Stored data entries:
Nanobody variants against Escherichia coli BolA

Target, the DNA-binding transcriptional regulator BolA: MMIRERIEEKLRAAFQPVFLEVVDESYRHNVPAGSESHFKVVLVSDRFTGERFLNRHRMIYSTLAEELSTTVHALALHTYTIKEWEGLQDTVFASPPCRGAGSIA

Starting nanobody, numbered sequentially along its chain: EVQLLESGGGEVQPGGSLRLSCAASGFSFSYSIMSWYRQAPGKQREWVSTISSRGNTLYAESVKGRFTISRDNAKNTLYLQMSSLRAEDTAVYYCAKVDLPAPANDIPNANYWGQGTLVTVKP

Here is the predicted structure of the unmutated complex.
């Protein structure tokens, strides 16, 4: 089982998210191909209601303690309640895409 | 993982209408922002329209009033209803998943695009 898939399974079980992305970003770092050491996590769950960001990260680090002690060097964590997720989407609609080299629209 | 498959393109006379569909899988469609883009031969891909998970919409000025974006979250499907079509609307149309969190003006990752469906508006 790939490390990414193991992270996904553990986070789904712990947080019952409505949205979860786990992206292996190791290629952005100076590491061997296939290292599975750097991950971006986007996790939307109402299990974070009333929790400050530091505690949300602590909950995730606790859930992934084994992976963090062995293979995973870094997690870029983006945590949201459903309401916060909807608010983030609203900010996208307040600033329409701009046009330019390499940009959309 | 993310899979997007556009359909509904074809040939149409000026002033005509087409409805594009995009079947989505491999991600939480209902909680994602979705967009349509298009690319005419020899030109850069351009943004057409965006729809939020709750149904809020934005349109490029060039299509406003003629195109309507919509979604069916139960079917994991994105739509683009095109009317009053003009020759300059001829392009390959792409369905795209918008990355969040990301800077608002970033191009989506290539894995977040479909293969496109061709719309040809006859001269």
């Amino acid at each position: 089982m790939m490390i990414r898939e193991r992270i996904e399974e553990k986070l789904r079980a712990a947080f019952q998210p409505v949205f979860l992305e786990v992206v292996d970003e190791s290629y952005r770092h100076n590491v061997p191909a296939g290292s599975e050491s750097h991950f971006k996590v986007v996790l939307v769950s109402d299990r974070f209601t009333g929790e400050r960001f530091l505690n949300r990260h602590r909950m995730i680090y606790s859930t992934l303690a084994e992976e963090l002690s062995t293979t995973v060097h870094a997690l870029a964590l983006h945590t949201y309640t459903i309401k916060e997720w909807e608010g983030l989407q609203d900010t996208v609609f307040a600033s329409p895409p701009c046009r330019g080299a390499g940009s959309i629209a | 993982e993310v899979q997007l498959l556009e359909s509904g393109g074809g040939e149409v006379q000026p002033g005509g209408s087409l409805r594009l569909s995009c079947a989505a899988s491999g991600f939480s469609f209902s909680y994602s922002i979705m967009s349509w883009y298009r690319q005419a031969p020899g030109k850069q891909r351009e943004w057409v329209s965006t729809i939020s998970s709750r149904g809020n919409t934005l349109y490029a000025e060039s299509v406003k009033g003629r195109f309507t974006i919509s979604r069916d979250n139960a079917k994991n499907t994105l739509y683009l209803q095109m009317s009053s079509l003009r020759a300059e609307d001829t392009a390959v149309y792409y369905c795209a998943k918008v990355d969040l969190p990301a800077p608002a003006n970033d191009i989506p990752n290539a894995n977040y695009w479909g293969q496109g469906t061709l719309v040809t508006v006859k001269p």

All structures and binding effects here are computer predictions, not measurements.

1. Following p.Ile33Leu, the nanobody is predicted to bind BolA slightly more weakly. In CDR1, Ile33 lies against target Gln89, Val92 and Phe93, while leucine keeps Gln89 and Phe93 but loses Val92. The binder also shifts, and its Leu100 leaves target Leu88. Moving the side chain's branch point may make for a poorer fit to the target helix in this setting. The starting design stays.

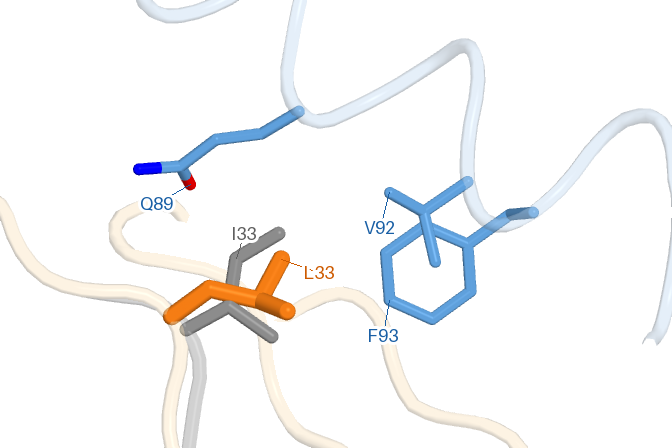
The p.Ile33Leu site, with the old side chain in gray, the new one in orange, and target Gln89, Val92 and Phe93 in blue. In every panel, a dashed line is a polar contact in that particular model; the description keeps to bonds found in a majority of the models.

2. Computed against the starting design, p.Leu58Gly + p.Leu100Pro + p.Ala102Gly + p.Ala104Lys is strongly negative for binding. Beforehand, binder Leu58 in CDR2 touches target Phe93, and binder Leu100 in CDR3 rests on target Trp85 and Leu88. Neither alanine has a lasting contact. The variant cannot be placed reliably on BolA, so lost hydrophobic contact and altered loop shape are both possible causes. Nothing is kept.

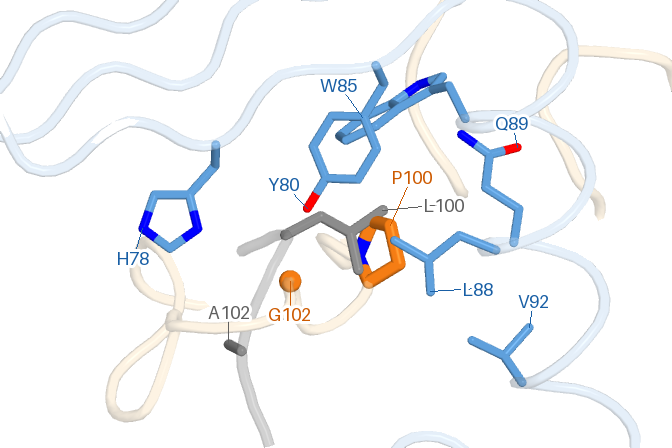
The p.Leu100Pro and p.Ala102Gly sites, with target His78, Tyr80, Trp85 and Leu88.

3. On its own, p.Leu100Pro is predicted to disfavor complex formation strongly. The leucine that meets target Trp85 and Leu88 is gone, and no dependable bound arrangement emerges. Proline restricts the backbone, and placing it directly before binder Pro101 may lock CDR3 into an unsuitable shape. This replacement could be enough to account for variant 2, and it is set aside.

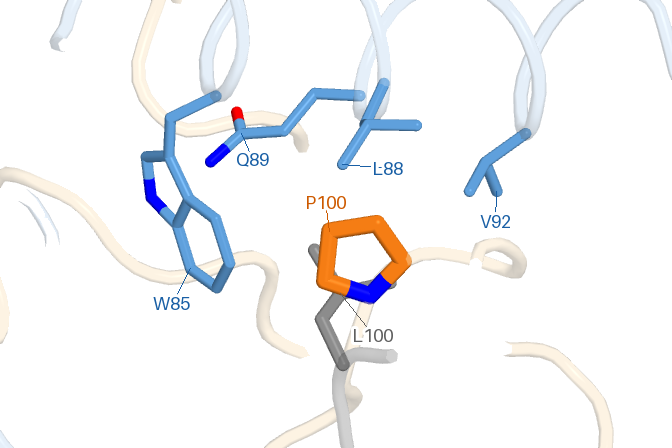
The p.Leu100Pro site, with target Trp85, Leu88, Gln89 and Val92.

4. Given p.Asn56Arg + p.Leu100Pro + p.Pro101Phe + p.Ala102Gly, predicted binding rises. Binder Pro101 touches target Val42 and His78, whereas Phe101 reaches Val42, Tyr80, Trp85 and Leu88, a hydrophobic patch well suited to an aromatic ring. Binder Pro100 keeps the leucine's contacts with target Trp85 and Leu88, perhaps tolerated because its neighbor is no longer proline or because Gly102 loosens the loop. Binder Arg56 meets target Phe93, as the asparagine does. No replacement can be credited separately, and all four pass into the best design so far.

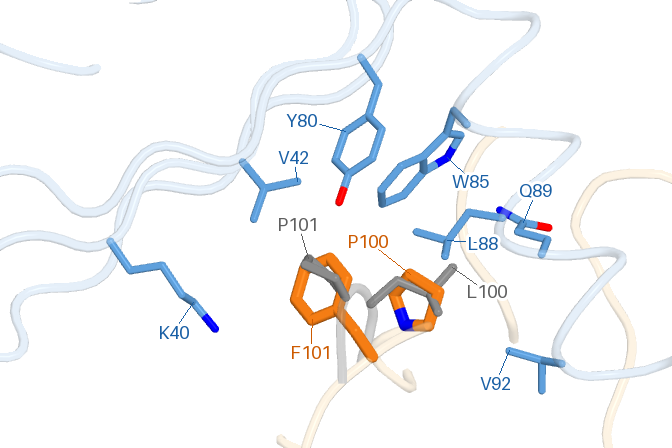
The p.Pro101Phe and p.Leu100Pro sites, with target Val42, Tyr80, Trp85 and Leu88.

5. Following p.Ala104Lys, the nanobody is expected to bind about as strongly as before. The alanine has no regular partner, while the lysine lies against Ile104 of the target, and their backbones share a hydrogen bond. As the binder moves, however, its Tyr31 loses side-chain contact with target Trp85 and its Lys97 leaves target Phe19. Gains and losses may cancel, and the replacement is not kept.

== WHAT THIS TASK INVOLVES ==
Across the entries above, find the lines with the string "alanine" and copy them.

== SOLUTION FOR THIS TASK ==
2. Computed against the starting design, p.Leu58Gly + p.Leu100Pro + p.Ala102Gly + p.Ala104Lys is strongly negative for binding. Beforehand, binder Leu58 in CDR2 touches target Phe93, and binder Leu100 in CDR3 rests on target Trp85 and Leu88. Neither alanine has a lasting contact. The variant cannot be placed reliably on BolA, so lost hydrophobic contact and altered loop shape are both possible causes. Nothing is kept.
5. Following p.Ala104Lys, the nanobody is expected to bind about as strongly as before. The alanine has no regular partner, while the lysine lies against Ile104 of the target, and their backbones share a hydrogen bond. As the binder moves, however, its Tyr31 loses side-chain contact with target Trp85 and its Lys97 leaves target Phe19. Gains and losses may cancel, and the replacement is not kept.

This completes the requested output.